▸ **MATERIAL SUPPLIED**:
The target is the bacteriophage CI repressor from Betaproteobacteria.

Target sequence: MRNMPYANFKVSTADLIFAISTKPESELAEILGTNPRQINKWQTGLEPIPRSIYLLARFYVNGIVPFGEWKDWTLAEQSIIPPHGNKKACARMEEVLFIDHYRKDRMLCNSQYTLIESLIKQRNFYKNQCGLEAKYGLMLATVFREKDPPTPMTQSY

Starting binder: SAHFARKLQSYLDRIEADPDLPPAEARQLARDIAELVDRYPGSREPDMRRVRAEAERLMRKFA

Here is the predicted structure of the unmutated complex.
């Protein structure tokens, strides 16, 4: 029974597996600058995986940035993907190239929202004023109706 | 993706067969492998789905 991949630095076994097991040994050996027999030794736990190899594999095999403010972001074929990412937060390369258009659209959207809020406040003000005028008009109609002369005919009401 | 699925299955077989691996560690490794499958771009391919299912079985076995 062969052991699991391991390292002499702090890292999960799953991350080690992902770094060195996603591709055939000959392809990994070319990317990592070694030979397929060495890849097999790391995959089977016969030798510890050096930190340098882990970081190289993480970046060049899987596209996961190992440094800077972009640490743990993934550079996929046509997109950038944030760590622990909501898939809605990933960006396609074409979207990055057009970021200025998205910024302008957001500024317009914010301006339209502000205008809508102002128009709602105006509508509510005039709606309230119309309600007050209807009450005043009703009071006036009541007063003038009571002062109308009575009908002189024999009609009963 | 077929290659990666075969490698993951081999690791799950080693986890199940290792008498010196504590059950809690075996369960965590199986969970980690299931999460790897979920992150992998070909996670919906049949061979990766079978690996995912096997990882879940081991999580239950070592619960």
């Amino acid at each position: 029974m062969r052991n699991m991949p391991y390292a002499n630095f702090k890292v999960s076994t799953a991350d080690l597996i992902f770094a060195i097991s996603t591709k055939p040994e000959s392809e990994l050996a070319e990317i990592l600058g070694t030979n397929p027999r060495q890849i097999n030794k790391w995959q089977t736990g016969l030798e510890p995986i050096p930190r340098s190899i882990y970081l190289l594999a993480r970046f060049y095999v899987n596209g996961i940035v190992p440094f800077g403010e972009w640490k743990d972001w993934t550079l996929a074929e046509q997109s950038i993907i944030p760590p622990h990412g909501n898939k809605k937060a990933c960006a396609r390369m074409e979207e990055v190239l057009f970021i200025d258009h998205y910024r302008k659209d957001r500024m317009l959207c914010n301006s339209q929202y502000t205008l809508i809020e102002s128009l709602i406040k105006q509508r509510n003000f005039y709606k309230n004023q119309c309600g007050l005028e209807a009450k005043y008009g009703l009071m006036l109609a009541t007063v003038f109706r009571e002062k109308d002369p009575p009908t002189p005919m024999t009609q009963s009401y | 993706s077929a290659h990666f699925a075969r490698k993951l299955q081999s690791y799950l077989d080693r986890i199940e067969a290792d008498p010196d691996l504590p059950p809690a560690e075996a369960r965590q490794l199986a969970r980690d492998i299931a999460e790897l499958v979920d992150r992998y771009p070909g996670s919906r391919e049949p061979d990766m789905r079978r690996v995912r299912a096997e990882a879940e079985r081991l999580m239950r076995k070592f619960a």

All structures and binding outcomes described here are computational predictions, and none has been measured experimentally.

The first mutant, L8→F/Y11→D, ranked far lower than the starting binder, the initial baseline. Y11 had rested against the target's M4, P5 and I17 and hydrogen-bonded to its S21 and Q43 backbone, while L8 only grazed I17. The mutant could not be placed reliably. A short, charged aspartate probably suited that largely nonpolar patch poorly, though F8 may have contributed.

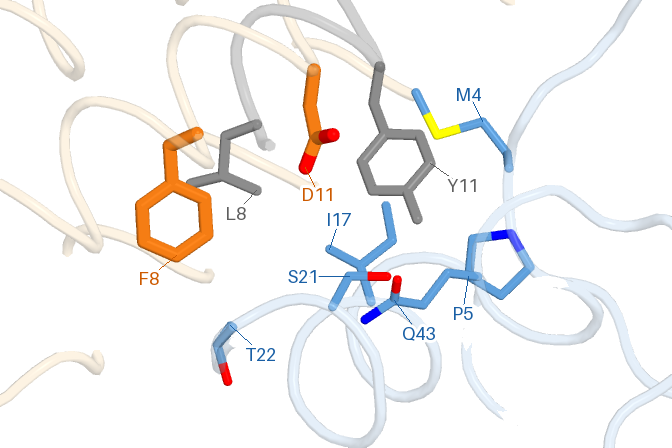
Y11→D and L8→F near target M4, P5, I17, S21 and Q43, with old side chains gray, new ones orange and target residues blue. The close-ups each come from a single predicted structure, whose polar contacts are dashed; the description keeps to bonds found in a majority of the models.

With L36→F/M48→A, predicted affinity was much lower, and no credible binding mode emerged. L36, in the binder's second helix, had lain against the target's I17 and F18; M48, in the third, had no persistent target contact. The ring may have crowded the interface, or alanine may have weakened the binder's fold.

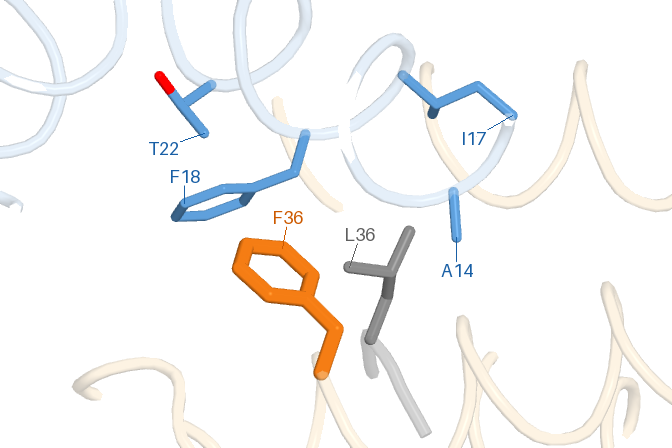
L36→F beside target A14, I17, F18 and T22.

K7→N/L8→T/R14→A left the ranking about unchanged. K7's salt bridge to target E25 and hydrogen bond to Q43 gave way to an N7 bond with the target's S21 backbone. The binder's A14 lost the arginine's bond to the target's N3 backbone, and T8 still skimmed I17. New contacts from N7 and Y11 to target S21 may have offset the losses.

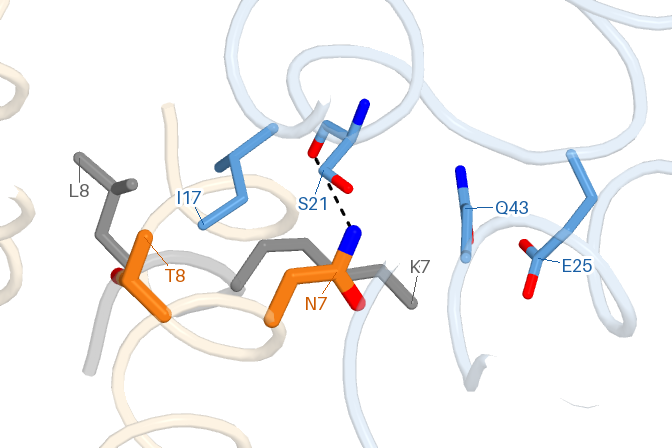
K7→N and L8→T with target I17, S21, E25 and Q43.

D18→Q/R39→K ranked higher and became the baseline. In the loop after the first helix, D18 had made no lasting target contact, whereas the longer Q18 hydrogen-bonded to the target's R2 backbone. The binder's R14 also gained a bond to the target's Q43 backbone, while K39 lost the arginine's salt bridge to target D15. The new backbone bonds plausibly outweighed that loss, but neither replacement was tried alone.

▸ **WORK ITEM**: Give back the data exactly, with no images.

▸ **FINISHED TASK**:
The target is the bacteriophage CI repressor from Betaproteobacteria.

Target sequence: MRNMPYANFKVSTADLIFAISTKPESELAEILGTNPRQINKWQTGLEPIPRSIYLLARFYVNGIVPFGEWKDWTLAEQSIIPPHGNKKACARMEEVLFIDHYRKDRMLCNSQYTLIESLIKQRNFYKNQCGLEAKYGLMLATVFREKDPPTPMTQSY

Starting binder: SAHFARKLQSYLDRIEADPDLPPAEARQLARDIAELVDRYPGSREPDMRRVRAEAERLMRKFA

Here is the predicted structure of the unmutated complex.
């Protein structure tokens, strides 16, 4: 029974597996600058995986940035993907190239929202004023109706 | 993706067969492998789905 991949630095076994097991040994050996027999030794736990190899594999095999403010972001074929990412937060390369258009659209959207809020406040003000005028008009109609002369005919009401 | 699925299955077989691996560690490794499958771009391919299912079985076995 062969052991699991391991390292002499702090890292999960799953991350080690992902770094060195996603591709055939000959392809990994070319990317990592070694030979397929060495890849097999790391995959089977016969030798510890050096930190340098882990970081190289993480970046060049899987596209996961190992440094800077972009640490743990993934550079996929046509997109950038944030760590622990909501898939809605990933960006396609074409979207990055057009970021200025998205910024302008957001500024317009914010301006339209502000205008809508102002128009709602105006509508509510005039709606309230119309309600007050209807009450005043009703009071006036009541007063003038009571002062109308009575009908002189024999009609009963 | 077929290659990666075969490698993951081999690791799950080693986890199940290792008498010196504590059950809690075996369960965590199986969970980690299931999460790897979920992150992998070909996670919906049949061979990766079978690996995912096997990882879940081991999580239950070592619960």
């Amino acid at each position: 029974m062969r052991n699991m991949p391991y390292a002499n630095f702090k890292v999960s076994t799953a991350d080690l597996i992902f770094a060195i097991s996603t591709k055939p040994e000959s392809e990994l050996a070319e990317i990592l600058g070694t030979n397929p027999r060495q890849i097999n030794k790391w995959q089977t736990g016969l030798e510890p995986i050096p930190r340098s190899i882990y970081l190289l594999a993480r970046f060049y095999v899987n596209g996961i940035v190992p440094f800077g403010e972009w640490k743990d972001w993934t550079l996929a074929e046509q997109s950038i993907i944030p760590p622990h990412g909501n898939k809605k937060a990933c960006a396609r390369m074409e979207e990055v190239l057009f970021i200025d258009h998205y910024r302008k659209d957001r500024m317009l959207c914010n301006s339209q929202y502000t205008l809508i809020e102002s128009l709602i406040k105006q509508r509510n003000f005039y709606k309230n004023q119309c309600g007050l005028e209807a009450k005043y008009g009703l009071m006036l109609a009541t007063v003038f109706r009571e002062k109308d002369p009575p009908t002189p005919m024999t009609q009963s009401y | 993706s077929a290659h990666f699925a075969r490698k993951l299955q081999s690791y799950l077989d080693r986890i199940e067969a290792d008498p010196d691996l504590p059950p809690a560690e075996a369960r965590q490794l199986a969970r980690d492998i299931a999460e790897l499958v979920d992150r992998y771009p070909g996670s919906r391919e049949p061979d990766m789905r079978r690996v995912r299912a096997e990882a879940e079985r081991l999580m239950r076995k070592f619960a």

All structures and binding outcomes described here are computational predictions, and none has been measured experimentally.

The first mutant, L8→F/Y11→D, ranked far lower than the starting binder, the initial baseline. Y11 had rested against the target's M4, P5 and I17 and hydrogen-bonded to its S21 and Q43 backbone, while L8 only grazed I17. The mutant could not be placed reliably. A short, charged aspartate probably suited that largely nonpolar patch poorly, though F8 may have contributed.

Y11→D and L8→F near target M4, P5, I17, S21 and Q43, with old side chains gray, new ones orange and target residues blue. The close-ups each come from a single predicted structure, whose polar contacts are dashed; the description keeps to bonds found in a majority of the models.

With L36→F/M48→A, predicted affinity was much lower, and no credible binding mode emerged. L36, in the binder's second helix, had lain against the target's I17 and F18; M48, in the third, had no persistent target contact. The ring may have crowded the interface, or alanine may have weakened the binder's fold.

L36→F beside target A14, I17, F18 and T22.

K7→N/L8→T/R14→A left the ranking about unchanged. K7's salt bridge to target E25 and hydrogen bond to Q43 gave way to an N7 bond with the target's S21 backbone. The binder's A14 lost the arginine's bond to the target's N3 backbone, and T8 still skimmed I17. New contacts from N7 and Y11 to target S21 may have offset the losses.

K7→N and L8→T with target I17, S21, E25 and Q43.

D18→Q/R39→K ranked higher and became the baseline. In the loop after the first helix, D18 had made no lasting target contact, whereas the longer Q18 hydrogen-bonded to the target's R2 backbone. The binder's R14 also gained a bond to the target's Q43 backbone, while K39 lost the arginine's salt bridge to target D15. The new backbone bonds plausibly outweighed that loss, but neither replacement was tried alone.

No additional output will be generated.